→ AIM OF THE EXERCISE:
The response should be an exact repetition of all the entries.

→ SUPPLIED MATERIAL:
———
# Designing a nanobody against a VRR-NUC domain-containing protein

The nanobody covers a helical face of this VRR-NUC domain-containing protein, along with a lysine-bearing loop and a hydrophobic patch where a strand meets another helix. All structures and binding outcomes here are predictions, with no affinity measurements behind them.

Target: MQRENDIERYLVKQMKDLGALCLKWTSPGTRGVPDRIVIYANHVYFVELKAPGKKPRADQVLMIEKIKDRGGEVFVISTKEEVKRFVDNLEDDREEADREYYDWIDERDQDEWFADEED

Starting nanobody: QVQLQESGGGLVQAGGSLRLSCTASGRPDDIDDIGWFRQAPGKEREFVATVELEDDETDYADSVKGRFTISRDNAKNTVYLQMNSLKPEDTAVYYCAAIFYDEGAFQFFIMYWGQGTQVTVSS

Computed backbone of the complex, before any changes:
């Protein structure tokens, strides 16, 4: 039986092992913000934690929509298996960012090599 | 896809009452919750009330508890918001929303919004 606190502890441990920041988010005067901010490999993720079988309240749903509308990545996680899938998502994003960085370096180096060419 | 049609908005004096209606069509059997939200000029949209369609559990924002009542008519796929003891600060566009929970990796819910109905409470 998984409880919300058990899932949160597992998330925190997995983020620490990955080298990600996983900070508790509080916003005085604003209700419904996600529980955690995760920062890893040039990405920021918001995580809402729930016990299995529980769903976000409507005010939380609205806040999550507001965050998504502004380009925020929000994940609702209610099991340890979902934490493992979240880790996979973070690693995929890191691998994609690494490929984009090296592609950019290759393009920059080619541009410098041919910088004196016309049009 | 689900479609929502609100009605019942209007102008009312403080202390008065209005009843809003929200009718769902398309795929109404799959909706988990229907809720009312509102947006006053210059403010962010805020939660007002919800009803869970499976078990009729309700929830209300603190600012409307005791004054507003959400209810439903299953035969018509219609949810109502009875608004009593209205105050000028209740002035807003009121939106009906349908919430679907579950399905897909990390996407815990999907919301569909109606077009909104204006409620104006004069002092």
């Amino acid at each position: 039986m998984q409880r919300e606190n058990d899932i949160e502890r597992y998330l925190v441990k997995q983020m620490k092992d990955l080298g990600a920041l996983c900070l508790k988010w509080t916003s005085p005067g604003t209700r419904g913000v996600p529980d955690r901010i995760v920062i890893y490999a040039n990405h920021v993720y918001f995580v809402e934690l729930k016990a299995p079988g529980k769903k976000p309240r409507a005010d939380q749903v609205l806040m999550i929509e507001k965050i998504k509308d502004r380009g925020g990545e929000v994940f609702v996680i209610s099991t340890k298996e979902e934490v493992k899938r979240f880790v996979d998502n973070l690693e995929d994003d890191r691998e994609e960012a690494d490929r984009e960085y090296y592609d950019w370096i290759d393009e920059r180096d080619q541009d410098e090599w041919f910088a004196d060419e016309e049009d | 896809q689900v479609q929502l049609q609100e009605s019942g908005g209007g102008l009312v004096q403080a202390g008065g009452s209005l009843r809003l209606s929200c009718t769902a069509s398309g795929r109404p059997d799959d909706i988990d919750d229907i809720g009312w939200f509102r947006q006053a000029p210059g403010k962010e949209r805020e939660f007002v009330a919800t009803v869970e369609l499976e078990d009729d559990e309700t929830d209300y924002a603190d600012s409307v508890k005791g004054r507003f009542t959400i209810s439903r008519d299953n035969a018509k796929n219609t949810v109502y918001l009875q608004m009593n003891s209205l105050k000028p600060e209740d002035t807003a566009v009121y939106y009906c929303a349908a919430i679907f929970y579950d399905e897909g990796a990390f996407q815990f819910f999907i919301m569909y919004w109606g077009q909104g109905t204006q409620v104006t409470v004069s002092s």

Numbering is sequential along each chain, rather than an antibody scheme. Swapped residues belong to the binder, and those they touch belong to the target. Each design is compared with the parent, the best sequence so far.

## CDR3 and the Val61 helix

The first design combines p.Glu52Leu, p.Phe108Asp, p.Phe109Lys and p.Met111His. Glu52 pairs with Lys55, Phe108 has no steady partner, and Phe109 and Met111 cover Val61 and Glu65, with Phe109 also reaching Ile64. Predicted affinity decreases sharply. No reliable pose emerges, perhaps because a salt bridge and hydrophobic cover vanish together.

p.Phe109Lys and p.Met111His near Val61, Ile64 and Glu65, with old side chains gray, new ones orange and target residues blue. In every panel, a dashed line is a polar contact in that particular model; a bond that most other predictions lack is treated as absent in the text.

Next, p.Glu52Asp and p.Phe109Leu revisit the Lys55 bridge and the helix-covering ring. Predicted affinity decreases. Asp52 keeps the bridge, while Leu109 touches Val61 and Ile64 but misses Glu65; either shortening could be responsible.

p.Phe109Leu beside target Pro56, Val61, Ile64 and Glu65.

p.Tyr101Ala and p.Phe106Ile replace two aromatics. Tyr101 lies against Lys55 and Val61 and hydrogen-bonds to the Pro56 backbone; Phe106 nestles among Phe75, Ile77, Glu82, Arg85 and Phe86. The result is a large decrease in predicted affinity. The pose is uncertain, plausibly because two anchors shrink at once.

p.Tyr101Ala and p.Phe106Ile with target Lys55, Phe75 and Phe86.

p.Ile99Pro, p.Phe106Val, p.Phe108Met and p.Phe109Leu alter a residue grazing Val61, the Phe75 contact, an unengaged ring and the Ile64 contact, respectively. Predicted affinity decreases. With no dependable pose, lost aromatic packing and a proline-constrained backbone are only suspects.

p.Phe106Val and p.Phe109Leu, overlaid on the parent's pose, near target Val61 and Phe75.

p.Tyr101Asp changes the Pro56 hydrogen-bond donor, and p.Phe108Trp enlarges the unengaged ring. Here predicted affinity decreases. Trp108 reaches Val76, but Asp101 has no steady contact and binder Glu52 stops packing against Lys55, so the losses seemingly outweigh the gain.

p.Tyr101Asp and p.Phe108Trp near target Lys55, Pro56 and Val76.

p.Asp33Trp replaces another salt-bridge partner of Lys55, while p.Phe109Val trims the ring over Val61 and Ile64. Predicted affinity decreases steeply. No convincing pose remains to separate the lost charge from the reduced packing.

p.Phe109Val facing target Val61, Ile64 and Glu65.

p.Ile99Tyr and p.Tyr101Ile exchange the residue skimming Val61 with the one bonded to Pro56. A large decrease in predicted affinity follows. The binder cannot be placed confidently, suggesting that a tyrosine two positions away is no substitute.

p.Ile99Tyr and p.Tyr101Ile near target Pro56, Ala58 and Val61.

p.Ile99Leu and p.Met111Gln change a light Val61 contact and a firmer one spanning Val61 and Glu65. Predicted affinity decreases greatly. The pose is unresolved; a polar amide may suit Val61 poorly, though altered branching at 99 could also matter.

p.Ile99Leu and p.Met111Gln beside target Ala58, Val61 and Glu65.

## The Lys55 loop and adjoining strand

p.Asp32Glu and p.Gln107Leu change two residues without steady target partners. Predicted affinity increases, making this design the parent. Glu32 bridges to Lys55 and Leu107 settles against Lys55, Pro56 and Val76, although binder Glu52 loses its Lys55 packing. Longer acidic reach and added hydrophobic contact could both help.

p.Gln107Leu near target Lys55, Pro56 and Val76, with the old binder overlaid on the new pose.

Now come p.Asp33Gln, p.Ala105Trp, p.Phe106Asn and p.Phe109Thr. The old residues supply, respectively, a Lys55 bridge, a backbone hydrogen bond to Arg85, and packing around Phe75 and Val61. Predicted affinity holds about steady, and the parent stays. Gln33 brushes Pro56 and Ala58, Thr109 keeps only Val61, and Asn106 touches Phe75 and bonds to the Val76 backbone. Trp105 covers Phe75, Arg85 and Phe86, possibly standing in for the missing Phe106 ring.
———
→ WRITTEN SOLUTION:
# Designing a nanobody against a VRR-NUC domain-containing protein

The nanobody covers a helical face of this VRR-NUC domain-containing protein, along with a lysine-bearing loop and a hydrophobic patch where a strand meets another helix. All structures and binding outcomes here are predictions, with no affinity measurements behind them.

Target: MQRENDIERYLVKQMKDLGALCLKWTSPGTRGVPDRIVIYANHVYFVELKAPGKKPRADQVLMIEKIKDRGGEVFVISTKEEVKRFVDNLEDDREEADREYYDWIDERDQDEWFADEED

Starting nanobody: QVQLQESGGGLVQAGGSLRLSCTASGRPDDIDDIGWFRQAPGKEREFVATVELEDDETDYADSVKGRFTISRDNAKNTVYLQMNSLKPEDTAVYYCAAIFYDEGAFQFFIMYWGQGTQVTVSS

Computed backbone of the complex, before any changes:
């Protein structure tokens, strides 16, 4: 039986092992913000934690929509298996960012090599 | 896809009452919750009330508890918001929303919004 606190502890441990920041988010005067901010490999993720079988309240749903509308990545996680899938998502994003960085370096180096060419 | 049609908005004096209606069509059997939200000029949209369609559990924002009542008519796929003891600060566009929970990796819910109905409470 998984409880919300058990899932949160597992998330925190997995983020620490990955080298990600996983900070508790509080916003005085604003209700419904996600529980955690995760920062890893040039990405920021918001995580809402729930016990299995529980769903976000409507005010939380609205806040999550507001965050998504502004380009925020929000994940609702209610099991340890979902934490493992979240880790996979973070690693995929890191691998994609690494490929984009090296592609950019290759393009920059080619541009410098041919910088004196016309049009 | 689900479609929502609100009605019942209007102008009312403080202390008065209005009843809003929200009718769902398309795929109404799959909706988990229907809720009312509102947006006053210059403010962010805020939660007002919800009803869970499976078990009729309700929830209300603190600012409307005791004054507003959400209810439903299953035969018509219609949810109502009875608004009593209205105050000028209740002035807003009121939106009906349908919430679907579950399905897909990390996407815990999907919301569909109606077009909104204006409620104006004069002092």
């Amino acid at each position: 039986m998984q409880r919300e606190n058990d899932i949160e502890r597992y998330l925190v441990k997995q983020m620490k092992d990955l080298g990600a920041l996983c900070l508790k988010w509080t916003s005085p005067g604003t209700r419904g913000v996600p529980d955690r901010i995760v920062i890893y490999a040039n990405h920021v993720y918001f995580v809402e934690l729930k016990a299995p079988g529980k769903k976000p309240r409507a005010d939380q749903v609205l806040m999550i929509e507001k965050i998504k509308d502004r380009g925020g990545e929000v994940f609702v996680i209610s099991t340890k298996e979902e934490v493992k899938r979240f880790v996979d998502n973070l690693e995929d994003d890191r691998e994609e960012a690494d490929r984009e960085y090296y592609d950019w370096i290759d393009e920059r180096d080619q541009d410098e090599w041919f910088a004196d060419e016309e049009d | 896809q689900v479609q929502l049609q609100e009605s019942g908005g209007g102008l009312v004096q403080a202390g008065g009452s209005l009843r809003l209606s929200c009718t769902a069509s398309g795929r109404p059997d799959d909706i988990d919750d229907i809720g009312w939200f509102r947006q006053a000029p210059g403010k962010e949209r805020e939660f007002v009330a919800t009803v869970e369609l499976e078990d009729d559990e309700t929830d209300y924002a603190d600012s409307v508890k005791g004054r507003f009542t959400i209810s439903r008519d299953n035969a018509k796929n219609t949810v109502y918001l009875q608004m009593n003891s209205l105050k000028p600060e209740d002035t807003a566009v009121y939106y009906c929303a349908a919430i679907f929970y579950d399905e897909g990796a990390f996407q815990f819910f999907i919301m569909y919004w109606g077009q909104g109905t204006q409620v104006t409470v004069s002092s």

Numbering is sequential along each chain, rather than an antibody scheme. Swapped residues belong to the binder, and those they touch belong to the target. Each design is compared with the parent, the best sequence so far.

## CDR3 and the Val61 helix

The first design combines p.Glu52Leu, p.Phe108Asp, p.Phe109Lys and p.Met111His. Glu52 pairs with Lys55, Phe108 has no steady partner, and Phe109 and Met111 cover Val61 and Glu65, with Phe109 also reaching Ile64. Predicted affinity decreases sharply. No reliable pose emerges, perhaps because a salt bridge and hydrophobic cover vanish together.

p.Phe109Lys and p.Met111His near Val61, Ile64 and Glu65, with old side chains gray, new ones orange and target residues blue. In every panel, a dashed line is a polar contact in that particular model; a bond that most other predictions lack is treated as absent in the text.

Next, p.Glu52Asp and p.Phe109Leu revisit the Lys55 bridge and the helix-covering ring. Predicted affinity decreases. Asp52 keeps the bridge, while Leu109 touches Val61 and Ile64 but misses Glu65; either shortening could be responsible.

p.Phe109Leu beside target Pro56, Val61, Ile64 and Glu65.

p.Tyr101Ala and p.Phe106Ile replace two aromatics. Tyr101 lies against Lys55 and Val61 and hydrogen-bonds to the Pro56 backbone; Phe106 nestles among Phe75, Ile77, Glu82, Arg85 and Phe86. The result is a large decrease in predicted affinity. The pose is uncertain, plausibly because two anchors shrink at once.

p.Tyr101Ala and p.Phe106Ile with target Lys55, Phe75 and Phe86.

p.Ile99Pro, p.Phe106Val, p.Phe108Met and p.Phe109Leu alter a residue grazing Val61, the Phe75 contact, an unengaged ring and the Ile64 contact, respectively. Predicted affinity decreases. With no dependable pose, lost aromatic packing and a proline-constrained backbone are only suspects.

p.Phe106Val and p.Phe109Leu, overlaid on the parent's pose, near target Val61 and Phe75.

p.Tyr101Asp changes the Pro56 hydrogen-bond donor, and p.Phe108Trp enlarges the unengaged ring. Here predicted affinity decreases. Trp108 reaches Val76, but Asp101 has no steady contact and binder Glu52 stops packing against Lys55, so the losses seemingly outweigh the gain.

p.Tyr101Asp and p.Phe108Trp near target Lys55, Pro56 and Val76.

p.Asp33Trp replaces another salt-bridge partner of Lys55, while p.Phe109Val trims the ring over Val61 and Ile64. Predicted affinity decreases steeply. No convincing pose remains to separate the lost charge from the reduced packing.

p.Phe109Val facing target Val61, Ile64 and Glu65.

p.Ile99Tyr and p.Tyr101Ile exchange the residue skimming Val61 with the one bonded to Pro56. A large decrease in predicted affinity follows. The binder cannot be placed confidently, suggesting that a tyrosine two positions away is no substitute.

p.Ile99Tyr and p.Tyr101Ile near target Pro56, Ala58 and Val61.

p.Ile99Leu and p.Met111Gln change a light Val61 contact and a firmer one spanning Val61 and Glu65. Predicted affinity decreases greatly. The pose is unresolved; a polar amide may suit Val61 poorly, though altered branching at 99 could also matter.

p.Ile99Leu and p.Met111Gln beside target Ala58, Val61 and Glu65.

## The Lys55 loop and adjoining strand

p.Asp32Glu and p.Gln107Leu change two residues without steady target partners. Predicted affinity increases, making this design the parent. Glu32 bridges to Lys55 and Leu107 settles against Lys55, Pro56 and Val76, although binder Glu52 loses its Lys55 packing. Longer acidic reach and added hydrophobic contact could both help.

p.Gln107Leu near target Lys55, Pro56 and Val76, with the old binder overlaid on the new pose.

Now come p.Asp33Gln, p.Ala105Trp, p.Phe106Asn and p.Phe109Thr. The old residues supply, respectively, a Lys55 bridge, a backbone hydrogen bond to Arg85, and packing around Phe75 and Val61. Predicted affinity holds about steady, and the parent stays. Gln33 brushes Pro56 and Ala58, Thr109 keeps only Val61, and Asn106 touches Phe75 and bonds to the Val76 backbone. Trp105 covers Phe75, Arg85 and Phe86, possibly standing in for the missing Phe106 ring.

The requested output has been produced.